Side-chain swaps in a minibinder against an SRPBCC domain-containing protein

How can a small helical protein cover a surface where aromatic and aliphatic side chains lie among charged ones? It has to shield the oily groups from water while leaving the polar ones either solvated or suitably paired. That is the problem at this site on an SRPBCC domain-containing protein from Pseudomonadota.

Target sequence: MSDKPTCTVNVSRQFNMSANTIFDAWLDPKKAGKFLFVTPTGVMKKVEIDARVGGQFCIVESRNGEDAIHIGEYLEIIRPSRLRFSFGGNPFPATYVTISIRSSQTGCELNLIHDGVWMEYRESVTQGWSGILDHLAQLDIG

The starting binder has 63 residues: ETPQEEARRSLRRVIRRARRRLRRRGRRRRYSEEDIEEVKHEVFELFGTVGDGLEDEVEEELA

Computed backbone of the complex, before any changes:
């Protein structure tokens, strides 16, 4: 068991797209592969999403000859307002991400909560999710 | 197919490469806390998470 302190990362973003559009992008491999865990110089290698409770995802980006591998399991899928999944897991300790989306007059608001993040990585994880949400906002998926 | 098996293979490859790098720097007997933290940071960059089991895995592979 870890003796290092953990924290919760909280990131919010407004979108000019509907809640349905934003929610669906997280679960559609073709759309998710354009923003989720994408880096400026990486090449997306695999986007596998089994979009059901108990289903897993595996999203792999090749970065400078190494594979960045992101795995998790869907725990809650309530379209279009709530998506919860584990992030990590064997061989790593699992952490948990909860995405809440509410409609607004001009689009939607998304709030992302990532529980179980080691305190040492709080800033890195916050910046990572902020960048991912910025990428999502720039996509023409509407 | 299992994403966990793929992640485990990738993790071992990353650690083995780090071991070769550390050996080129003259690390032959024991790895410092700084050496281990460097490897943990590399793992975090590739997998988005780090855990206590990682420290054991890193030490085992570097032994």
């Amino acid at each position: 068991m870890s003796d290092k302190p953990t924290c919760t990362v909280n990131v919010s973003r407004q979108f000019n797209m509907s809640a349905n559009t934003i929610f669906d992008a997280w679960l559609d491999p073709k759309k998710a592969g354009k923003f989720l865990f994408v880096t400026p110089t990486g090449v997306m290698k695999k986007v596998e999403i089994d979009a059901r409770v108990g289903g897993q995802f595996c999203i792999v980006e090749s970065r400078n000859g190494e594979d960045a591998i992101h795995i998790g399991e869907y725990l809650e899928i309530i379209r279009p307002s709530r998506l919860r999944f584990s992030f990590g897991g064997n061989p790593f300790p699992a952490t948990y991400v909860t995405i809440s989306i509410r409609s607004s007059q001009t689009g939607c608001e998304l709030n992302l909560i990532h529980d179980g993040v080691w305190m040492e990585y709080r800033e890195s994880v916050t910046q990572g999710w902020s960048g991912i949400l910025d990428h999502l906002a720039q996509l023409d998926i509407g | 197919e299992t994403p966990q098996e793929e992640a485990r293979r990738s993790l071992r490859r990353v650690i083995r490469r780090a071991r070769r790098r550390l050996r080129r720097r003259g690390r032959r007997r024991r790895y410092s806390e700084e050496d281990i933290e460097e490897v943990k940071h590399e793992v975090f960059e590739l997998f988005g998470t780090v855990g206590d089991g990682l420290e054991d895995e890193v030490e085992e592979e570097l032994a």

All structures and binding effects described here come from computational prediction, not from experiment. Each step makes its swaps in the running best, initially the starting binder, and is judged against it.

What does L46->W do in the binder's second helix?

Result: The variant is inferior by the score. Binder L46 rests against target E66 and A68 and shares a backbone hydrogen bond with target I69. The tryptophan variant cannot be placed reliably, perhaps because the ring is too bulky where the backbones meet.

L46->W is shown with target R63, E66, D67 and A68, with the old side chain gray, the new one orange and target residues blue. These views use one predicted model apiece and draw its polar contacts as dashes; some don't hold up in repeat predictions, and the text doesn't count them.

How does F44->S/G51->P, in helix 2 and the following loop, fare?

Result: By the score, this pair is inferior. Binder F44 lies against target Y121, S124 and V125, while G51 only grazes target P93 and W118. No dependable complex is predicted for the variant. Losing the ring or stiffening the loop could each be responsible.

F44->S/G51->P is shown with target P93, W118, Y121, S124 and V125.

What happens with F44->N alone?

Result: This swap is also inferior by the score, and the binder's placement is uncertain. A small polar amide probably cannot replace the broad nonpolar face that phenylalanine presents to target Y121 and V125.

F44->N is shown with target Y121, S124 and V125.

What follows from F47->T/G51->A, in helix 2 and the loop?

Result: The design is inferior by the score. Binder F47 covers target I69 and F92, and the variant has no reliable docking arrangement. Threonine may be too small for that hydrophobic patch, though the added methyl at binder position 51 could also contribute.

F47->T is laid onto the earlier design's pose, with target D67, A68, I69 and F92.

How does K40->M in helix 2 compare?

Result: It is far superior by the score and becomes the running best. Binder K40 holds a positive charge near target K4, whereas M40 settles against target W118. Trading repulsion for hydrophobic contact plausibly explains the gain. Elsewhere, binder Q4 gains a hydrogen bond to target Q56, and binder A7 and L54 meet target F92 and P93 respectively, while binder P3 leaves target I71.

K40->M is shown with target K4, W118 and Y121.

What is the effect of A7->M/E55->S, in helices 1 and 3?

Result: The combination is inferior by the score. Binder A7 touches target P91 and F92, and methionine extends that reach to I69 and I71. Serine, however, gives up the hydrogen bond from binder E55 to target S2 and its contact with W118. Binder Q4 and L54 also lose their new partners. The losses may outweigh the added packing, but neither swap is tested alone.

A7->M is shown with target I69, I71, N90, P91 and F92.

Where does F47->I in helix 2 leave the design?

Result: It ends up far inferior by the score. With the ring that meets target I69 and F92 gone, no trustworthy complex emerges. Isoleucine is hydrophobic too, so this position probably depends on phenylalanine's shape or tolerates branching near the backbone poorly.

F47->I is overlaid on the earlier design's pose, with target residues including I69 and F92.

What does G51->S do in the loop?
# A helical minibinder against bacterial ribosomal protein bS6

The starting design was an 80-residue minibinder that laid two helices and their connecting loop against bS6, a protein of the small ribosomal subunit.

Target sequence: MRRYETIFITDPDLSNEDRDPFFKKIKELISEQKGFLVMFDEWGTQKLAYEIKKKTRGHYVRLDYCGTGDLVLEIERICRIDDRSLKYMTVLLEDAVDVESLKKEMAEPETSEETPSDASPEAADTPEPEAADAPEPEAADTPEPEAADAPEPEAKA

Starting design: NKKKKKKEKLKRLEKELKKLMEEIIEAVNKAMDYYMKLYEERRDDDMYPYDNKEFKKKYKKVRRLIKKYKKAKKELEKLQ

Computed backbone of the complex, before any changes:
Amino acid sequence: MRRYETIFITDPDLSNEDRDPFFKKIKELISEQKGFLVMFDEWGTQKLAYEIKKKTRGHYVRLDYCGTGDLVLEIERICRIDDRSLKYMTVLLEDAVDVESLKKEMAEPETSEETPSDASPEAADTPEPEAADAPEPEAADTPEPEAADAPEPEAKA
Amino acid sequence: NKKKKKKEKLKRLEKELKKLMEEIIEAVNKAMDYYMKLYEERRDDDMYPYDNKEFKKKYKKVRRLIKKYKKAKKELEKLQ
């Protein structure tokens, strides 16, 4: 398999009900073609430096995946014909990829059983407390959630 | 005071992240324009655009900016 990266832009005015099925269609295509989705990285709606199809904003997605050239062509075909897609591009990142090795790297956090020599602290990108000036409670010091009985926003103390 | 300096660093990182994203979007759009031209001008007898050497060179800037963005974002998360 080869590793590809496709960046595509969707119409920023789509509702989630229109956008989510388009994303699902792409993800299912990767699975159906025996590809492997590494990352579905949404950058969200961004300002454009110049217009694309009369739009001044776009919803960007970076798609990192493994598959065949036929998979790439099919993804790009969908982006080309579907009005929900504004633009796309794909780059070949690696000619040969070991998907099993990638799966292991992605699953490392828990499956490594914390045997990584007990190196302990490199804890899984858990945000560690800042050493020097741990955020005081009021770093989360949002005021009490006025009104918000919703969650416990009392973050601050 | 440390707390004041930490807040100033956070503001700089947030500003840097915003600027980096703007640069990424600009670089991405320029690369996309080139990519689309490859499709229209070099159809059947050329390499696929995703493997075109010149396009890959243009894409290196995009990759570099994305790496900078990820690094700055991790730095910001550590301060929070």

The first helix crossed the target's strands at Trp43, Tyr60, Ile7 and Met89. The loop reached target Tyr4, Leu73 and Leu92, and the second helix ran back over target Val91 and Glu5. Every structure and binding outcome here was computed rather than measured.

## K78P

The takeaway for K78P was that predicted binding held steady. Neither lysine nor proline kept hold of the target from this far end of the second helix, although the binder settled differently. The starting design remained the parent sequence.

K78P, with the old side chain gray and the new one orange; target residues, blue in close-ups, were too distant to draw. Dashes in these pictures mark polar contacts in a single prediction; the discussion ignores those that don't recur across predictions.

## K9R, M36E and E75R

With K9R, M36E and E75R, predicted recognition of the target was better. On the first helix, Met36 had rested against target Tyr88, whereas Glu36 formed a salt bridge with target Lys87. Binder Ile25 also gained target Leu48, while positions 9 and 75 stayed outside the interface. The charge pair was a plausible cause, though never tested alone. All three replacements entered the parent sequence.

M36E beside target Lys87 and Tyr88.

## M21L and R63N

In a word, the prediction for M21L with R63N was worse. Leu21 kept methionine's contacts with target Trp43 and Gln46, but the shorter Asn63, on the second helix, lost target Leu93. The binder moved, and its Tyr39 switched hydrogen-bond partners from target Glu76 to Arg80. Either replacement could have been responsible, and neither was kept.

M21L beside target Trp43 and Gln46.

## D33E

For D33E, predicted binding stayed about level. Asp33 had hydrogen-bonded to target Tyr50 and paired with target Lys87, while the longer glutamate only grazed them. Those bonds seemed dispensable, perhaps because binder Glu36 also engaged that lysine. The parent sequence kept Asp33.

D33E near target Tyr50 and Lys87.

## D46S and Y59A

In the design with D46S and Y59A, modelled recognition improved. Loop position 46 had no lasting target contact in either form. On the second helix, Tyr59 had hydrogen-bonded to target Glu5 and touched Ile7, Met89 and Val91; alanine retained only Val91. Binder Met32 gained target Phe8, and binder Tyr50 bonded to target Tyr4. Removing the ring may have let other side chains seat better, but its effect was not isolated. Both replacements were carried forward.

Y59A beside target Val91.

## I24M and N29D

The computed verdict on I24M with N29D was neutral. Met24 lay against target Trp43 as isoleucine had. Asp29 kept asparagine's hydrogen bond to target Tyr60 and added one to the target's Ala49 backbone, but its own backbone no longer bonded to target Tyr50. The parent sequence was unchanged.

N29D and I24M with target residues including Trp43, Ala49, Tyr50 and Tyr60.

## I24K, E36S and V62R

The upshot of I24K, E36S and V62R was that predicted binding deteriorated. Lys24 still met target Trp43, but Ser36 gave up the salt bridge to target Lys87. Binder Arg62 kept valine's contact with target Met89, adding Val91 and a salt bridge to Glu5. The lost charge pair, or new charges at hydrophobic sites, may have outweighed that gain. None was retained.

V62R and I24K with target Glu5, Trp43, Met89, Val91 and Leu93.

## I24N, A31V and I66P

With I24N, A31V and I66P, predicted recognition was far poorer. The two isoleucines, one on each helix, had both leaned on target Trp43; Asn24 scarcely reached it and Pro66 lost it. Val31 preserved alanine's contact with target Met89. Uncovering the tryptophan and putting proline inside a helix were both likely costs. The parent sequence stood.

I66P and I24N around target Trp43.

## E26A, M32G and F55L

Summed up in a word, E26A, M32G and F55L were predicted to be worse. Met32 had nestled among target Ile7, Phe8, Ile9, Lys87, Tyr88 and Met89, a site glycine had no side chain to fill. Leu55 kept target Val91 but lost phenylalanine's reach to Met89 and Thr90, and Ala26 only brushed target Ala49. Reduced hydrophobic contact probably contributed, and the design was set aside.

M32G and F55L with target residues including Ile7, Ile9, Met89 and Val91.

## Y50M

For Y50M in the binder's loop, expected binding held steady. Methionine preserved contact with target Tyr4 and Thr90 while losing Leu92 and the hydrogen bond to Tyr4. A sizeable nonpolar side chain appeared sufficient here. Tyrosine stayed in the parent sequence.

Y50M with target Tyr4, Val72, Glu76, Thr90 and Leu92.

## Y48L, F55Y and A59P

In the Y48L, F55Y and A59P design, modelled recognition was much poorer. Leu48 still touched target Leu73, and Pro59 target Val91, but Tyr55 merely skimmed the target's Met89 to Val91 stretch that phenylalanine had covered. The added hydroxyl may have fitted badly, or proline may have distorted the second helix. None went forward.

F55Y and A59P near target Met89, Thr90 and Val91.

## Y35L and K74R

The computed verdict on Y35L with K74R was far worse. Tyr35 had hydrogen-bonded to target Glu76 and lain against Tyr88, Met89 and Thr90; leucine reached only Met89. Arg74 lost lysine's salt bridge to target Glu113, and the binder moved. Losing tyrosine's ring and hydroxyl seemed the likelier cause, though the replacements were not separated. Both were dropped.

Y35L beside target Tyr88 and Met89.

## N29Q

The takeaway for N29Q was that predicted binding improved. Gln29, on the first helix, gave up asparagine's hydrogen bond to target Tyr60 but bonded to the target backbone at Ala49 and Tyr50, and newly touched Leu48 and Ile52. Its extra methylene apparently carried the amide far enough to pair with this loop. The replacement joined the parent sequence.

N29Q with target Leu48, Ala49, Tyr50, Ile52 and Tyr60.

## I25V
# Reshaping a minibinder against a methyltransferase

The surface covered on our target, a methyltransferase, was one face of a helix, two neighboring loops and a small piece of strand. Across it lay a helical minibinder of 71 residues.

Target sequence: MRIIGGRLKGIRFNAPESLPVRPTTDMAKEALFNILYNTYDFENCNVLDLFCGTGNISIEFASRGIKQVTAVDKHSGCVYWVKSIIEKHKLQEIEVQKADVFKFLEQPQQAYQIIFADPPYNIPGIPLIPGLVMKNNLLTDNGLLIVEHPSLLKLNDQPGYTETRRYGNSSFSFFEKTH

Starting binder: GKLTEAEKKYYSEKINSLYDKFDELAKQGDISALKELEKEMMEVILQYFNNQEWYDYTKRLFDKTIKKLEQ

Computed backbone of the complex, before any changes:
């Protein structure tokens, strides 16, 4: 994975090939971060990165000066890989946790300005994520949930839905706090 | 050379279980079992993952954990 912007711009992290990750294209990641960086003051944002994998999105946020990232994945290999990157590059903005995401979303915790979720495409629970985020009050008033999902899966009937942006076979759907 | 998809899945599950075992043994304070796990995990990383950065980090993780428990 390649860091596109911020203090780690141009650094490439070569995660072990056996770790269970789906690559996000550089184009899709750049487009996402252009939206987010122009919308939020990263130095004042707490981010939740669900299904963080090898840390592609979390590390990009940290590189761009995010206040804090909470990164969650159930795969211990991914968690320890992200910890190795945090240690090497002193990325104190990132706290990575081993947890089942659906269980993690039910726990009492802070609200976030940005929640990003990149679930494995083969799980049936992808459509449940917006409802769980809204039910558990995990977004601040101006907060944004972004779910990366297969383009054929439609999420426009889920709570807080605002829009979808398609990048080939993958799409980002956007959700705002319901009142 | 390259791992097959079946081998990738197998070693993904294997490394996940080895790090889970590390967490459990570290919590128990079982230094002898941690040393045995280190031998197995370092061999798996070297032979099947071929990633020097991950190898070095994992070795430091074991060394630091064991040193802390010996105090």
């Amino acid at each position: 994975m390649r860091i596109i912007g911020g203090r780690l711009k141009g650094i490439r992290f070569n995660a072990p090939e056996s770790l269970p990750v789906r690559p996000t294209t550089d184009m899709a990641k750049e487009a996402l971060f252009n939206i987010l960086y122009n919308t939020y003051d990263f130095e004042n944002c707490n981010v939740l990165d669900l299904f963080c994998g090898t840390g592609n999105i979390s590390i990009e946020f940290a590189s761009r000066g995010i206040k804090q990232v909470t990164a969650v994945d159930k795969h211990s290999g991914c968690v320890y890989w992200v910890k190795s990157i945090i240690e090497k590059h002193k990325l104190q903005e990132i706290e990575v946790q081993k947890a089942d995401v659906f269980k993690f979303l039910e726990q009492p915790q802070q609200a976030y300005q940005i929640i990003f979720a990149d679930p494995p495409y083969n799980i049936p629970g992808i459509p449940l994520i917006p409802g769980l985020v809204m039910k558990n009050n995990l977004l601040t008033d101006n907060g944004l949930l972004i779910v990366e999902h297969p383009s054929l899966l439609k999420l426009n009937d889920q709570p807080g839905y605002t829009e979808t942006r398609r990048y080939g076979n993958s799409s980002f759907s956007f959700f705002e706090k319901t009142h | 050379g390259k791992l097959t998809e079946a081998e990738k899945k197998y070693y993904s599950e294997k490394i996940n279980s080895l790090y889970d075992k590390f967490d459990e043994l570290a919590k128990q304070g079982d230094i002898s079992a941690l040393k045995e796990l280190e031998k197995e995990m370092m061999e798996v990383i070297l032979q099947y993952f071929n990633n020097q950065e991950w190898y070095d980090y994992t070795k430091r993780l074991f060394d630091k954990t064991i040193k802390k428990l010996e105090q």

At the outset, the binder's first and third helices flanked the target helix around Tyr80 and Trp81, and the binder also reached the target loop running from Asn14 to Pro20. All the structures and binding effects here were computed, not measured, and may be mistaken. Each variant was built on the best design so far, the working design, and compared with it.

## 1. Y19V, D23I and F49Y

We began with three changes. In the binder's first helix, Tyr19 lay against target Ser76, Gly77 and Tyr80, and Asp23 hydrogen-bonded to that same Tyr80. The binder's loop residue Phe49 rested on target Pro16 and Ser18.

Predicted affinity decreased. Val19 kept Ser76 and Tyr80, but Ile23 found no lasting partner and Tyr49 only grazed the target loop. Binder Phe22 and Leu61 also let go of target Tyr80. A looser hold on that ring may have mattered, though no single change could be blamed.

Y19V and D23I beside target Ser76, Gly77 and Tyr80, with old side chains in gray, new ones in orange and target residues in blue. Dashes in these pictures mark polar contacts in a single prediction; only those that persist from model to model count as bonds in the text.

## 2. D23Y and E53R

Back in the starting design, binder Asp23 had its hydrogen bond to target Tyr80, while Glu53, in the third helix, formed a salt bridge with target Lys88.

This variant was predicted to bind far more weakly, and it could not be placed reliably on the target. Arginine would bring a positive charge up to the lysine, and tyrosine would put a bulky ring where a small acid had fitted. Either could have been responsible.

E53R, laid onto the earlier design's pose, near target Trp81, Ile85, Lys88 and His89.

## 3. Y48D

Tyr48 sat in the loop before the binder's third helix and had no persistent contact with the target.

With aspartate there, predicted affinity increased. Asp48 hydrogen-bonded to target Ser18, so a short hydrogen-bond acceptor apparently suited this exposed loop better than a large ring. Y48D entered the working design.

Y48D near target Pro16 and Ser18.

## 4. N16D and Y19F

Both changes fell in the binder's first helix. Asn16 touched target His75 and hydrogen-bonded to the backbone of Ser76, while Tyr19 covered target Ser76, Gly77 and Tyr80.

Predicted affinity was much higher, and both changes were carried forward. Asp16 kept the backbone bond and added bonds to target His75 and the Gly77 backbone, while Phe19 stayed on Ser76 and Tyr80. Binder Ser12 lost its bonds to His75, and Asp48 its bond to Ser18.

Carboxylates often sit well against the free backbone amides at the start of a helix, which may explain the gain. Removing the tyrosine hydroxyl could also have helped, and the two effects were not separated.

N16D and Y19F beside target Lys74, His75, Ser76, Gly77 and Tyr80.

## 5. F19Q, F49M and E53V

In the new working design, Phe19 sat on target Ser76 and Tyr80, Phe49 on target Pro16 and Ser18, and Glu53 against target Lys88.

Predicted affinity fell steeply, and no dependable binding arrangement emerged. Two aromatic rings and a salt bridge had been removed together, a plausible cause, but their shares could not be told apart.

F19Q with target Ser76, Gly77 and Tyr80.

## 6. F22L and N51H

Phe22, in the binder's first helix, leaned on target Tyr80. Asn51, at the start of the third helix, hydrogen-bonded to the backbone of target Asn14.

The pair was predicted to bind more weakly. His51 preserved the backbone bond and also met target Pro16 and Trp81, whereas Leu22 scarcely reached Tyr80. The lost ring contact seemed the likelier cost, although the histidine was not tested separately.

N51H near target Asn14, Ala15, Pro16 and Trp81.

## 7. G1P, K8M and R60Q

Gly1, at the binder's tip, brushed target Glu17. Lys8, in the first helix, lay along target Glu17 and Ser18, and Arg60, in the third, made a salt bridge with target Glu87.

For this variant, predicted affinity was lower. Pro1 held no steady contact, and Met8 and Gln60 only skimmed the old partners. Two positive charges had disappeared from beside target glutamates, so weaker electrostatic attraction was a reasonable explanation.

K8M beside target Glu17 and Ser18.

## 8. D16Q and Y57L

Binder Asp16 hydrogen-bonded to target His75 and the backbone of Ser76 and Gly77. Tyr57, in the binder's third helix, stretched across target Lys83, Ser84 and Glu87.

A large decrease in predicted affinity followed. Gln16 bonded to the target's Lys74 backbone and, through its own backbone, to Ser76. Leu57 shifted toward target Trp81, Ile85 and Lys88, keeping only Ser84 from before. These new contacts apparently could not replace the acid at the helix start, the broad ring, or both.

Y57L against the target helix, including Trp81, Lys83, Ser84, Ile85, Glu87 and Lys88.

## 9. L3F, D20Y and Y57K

•••••

The range runs from the line with "For D33E, predicted" up to and including the line with "## D46S and Y59A" in the listing above; please write out exactly those lines and nothing more.

▸ **RESPONSE**:
For D33E, predicted binding stayed about level. Asp33 had hydrogen-bonded to target Tyr50 and paired with target Lys87, while the longer glutamate only grazed them. Those bonds seemed dispensable, perhaps because binder Glu36 also engaged that lysine. The parent sequence kept Asp33.

D33E near target Tyr50 and Lys87.

## D46S and Y59A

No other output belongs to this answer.